[Records from a data source]
▬▬▬▬▬▬
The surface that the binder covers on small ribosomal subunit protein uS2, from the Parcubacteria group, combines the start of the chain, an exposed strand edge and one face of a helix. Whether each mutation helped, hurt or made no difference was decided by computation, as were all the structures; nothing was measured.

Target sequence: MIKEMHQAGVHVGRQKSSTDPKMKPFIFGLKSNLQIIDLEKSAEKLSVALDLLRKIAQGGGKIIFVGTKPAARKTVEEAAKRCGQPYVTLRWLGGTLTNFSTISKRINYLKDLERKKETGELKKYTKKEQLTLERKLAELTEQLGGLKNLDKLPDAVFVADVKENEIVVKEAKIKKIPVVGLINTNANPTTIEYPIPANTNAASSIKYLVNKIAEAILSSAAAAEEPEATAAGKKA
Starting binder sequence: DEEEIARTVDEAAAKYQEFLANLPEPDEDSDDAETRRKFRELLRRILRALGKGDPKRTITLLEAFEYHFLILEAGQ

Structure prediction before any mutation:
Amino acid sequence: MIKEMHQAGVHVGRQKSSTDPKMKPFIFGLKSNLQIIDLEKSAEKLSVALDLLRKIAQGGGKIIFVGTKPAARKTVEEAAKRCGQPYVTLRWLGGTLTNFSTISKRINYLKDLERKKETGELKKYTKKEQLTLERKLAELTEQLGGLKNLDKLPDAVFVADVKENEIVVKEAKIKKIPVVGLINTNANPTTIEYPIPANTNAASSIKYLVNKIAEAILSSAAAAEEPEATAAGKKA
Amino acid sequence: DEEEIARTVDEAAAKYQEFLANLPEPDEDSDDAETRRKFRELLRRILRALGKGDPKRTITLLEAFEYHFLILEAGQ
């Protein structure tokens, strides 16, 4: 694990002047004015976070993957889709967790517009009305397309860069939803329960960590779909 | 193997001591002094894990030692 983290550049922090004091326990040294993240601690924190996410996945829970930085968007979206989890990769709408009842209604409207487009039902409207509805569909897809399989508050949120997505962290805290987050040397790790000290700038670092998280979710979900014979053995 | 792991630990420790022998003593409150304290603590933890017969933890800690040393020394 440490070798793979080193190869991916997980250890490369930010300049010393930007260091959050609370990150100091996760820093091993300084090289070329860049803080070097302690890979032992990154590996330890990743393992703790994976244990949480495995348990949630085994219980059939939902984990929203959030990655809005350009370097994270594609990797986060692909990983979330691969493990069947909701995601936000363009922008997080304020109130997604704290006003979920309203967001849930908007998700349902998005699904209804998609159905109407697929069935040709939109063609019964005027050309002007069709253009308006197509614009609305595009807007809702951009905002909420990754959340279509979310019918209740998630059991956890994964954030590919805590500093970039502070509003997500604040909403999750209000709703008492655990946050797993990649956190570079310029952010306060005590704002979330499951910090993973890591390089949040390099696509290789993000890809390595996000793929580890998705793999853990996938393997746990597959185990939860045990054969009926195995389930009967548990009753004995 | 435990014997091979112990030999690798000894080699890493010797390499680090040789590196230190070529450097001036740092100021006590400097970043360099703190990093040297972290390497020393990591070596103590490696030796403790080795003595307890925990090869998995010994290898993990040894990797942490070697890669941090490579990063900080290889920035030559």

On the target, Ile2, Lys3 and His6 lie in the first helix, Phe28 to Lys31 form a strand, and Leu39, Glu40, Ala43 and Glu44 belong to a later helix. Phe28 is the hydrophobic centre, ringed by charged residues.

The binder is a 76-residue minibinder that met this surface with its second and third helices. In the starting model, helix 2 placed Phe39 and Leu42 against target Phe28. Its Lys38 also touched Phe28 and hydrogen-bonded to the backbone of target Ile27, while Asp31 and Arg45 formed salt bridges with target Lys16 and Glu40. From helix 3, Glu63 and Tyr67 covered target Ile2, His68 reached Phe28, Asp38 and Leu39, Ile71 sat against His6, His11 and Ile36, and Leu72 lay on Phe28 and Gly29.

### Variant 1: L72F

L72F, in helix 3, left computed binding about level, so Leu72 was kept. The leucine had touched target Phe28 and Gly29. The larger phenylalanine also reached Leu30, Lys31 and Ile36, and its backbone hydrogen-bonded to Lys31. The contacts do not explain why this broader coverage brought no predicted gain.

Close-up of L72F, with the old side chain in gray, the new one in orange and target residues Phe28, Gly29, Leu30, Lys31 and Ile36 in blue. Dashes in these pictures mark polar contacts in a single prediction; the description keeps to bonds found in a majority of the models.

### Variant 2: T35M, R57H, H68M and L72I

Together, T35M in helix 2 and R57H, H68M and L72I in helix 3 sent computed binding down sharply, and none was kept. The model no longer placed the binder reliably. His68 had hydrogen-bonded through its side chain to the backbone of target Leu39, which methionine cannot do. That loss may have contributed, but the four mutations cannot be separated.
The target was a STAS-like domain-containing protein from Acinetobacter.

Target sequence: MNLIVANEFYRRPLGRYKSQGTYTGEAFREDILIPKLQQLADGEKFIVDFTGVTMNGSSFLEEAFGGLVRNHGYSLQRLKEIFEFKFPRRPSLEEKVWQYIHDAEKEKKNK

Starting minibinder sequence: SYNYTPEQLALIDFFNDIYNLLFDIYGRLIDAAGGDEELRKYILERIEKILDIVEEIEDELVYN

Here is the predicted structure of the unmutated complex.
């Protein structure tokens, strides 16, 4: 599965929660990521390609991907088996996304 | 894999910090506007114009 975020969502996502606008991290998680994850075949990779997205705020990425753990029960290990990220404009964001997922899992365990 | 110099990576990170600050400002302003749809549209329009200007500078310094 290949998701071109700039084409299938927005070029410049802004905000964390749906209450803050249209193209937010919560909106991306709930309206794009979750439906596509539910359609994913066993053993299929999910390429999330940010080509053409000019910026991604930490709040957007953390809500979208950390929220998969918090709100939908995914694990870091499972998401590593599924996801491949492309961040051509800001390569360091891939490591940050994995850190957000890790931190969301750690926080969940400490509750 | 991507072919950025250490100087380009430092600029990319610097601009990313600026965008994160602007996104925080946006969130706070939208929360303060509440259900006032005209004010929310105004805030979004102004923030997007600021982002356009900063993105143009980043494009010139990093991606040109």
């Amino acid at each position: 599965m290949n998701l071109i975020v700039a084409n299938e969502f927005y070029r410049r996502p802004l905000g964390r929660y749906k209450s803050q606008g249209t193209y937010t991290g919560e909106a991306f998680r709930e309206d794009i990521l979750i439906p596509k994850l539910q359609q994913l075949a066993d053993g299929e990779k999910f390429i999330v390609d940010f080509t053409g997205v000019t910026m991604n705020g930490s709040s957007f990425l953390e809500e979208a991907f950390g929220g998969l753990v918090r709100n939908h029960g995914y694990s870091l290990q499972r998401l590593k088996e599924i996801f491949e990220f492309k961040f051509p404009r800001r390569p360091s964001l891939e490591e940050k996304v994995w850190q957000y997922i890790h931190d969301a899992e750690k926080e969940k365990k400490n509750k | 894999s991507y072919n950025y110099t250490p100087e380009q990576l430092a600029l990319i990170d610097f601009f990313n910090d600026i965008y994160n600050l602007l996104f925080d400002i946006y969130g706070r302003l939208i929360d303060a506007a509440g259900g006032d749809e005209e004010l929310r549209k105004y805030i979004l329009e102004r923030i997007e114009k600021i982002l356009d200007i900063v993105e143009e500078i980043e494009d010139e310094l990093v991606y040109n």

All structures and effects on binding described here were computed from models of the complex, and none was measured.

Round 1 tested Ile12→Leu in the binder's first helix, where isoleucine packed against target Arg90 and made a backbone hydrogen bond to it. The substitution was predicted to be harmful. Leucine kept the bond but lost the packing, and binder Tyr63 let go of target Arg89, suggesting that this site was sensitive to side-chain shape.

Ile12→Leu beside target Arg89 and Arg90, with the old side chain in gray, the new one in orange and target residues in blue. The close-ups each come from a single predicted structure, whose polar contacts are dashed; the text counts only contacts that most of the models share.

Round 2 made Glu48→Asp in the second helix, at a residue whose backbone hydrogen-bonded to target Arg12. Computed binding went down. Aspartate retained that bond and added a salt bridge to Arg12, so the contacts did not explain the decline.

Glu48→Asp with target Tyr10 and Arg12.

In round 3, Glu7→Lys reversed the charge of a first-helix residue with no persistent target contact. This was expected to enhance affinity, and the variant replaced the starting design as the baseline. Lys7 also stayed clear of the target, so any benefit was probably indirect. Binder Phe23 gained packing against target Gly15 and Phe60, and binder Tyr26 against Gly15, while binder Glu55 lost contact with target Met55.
▬▬▬▬▬▬
▸ **EXERCISE**
Copy the lines of the data above exactly as written, beginning with the line containing "### Variant 1: L72F" and ending with the line containing "### Variant 2: T35M, R57H, H68M and L72I", and leave out all other lines.

▸ **WRITTEN RESPONSE**
### Variant 1: L72F

L72F, in helix 3, left computed binding about level, so Leu72 was kept. The leucine had touched target Phe28 and Gly29. The larger phenylalanine also reached Leu30, Lys31 and Ile36, and its backbone hydrogen-bonded to Lys31. The contacts do not explain why this broader coverage brought no predicted gain.

Close-up of L72F, with the old side chain in gray, the new one in orange and target residues Phe28, Gly29, Leu30, Lys31 and Ile36 in blue. Dashes in these pictures mark polar contacts in a single prediction; the description keeps to bonds found in a majority of the models.

### Variant 2: T35M, R57H, H68M and L72I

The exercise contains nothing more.